Repair of pulmonary venous stenosis
CPT4 code
Name of the Procedure:
Repair of Pulmonary Venous Stenosis
Summary
The repair of pulmonary venous stenosis is a surgical procedure to correct narrowing in the veins that carry blood from the lungs to the heart. This procedure helps ensure proper blood flow and oxygen transport within the body.
Purpose
This procedure addresses pulmonary venous stenosis, a condition where the pulmonary veins are narrowed, restricting blood flow from the lungs to the heart. The primary goals are to alleviate symptoms such as shortness of breath and fatigue, improve heart function, and prevent complications like pulmonary hypertension.
Indications
- Symptoms of pulmonary venous obstruction (e.g., breathlessness, fatigue, poor oxygenation)
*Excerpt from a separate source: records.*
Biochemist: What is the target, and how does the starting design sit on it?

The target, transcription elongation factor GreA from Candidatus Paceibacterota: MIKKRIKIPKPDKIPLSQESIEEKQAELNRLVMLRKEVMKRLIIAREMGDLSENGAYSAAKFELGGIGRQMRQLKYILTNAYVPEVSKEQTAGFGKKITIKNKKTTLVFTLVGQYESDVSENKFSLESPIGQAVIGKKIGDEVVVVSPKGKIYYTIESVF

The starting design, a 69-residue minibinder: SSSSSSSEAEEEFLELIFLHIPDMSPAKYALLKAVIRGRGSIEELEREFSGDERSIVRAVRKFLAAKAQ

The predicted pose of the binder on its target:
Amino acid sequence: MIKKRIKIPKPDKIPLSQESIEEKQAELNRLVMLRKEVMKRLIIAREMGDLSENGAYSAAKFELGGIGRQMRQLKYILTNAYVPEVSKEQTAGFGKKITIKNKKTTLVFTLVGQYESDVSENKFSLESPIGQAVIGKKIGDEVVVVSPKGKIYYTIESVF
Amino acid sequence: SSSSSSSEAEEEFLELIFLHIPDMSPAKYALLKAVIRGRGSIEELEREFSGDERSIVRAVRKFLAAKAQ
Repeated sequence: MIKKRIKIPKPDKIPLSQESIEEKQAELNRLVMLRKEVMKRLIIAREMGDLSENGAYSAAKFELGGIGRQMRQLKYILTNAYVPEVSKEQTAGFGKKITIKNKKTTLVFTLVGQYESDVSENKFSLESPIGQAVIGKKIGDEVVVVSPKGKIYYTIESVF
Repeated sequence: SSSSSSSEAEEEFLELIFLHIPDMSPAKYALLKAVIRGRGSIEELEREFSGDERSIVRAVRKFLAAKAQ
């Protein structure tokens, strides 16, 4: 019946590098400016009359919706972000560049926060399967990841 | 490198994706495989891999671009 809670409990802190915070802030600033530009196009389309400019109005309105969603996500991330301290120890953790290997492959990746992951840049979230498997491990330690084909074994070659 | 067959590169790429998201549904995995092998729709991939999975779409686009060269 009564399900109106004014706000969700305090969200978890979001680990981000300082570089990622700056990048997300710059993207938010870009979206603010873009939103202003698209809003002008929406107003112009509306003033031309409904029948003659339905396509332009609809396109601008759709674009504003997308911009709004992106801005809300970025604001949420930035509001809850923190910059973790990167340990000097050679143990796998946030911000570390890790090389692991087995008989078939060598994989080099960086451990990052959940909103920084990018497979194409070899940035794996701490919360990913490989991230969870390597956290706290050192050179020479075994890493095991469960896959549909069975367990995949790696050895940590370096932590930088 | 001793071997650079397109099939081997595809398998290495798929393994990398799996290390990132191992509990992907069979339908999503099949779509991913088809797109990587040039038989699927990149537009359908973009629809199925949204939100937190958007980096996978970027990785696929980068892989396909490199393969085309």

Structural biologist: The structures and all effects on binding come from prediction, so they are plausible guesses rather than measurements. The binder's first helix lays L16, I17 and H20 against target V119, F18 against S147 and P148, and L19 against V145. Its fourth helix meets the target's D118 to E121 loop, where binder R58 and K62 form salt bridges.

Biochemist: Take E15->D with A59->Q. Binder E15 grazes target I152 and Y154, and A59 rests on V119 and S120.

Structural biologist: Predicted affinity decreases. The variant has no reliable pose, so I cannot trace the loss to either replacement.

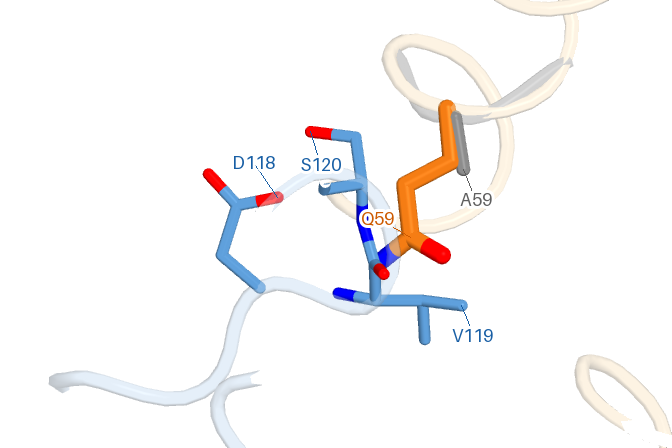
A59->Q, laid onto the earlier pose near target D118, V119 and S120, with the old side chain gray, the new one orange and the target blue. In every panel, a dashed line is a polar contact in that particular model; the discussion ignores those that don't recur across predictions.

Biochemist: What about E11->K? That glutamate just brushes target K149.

- Evidence of pulmonary venous stenosis on imaging or diagnostic tests
- Pulmonary hypertension due to venous obstruction
- Congenital heart defects that involve pulmonary venous stenosis
Preparation
- Patients may be instructed to fast for 8-12 hours before surgery.
- Discontinuation of certain medications may be required.
- Preoperative tests may include echocardiograms, CT scans, or MRIs, as well as blood tests.
- A thorough assessment by the surgical team, including cardiologists and anesthesiologists.
Procedure Description
- Anesthesia: General anesthesia is administered to ensure the patient is asleep and pain-free.
- Incision: A chest incision is made to access the heart and lungs.
- Access to Pulmonary Veins: The surgeon locates the narrowed pulmonary veins.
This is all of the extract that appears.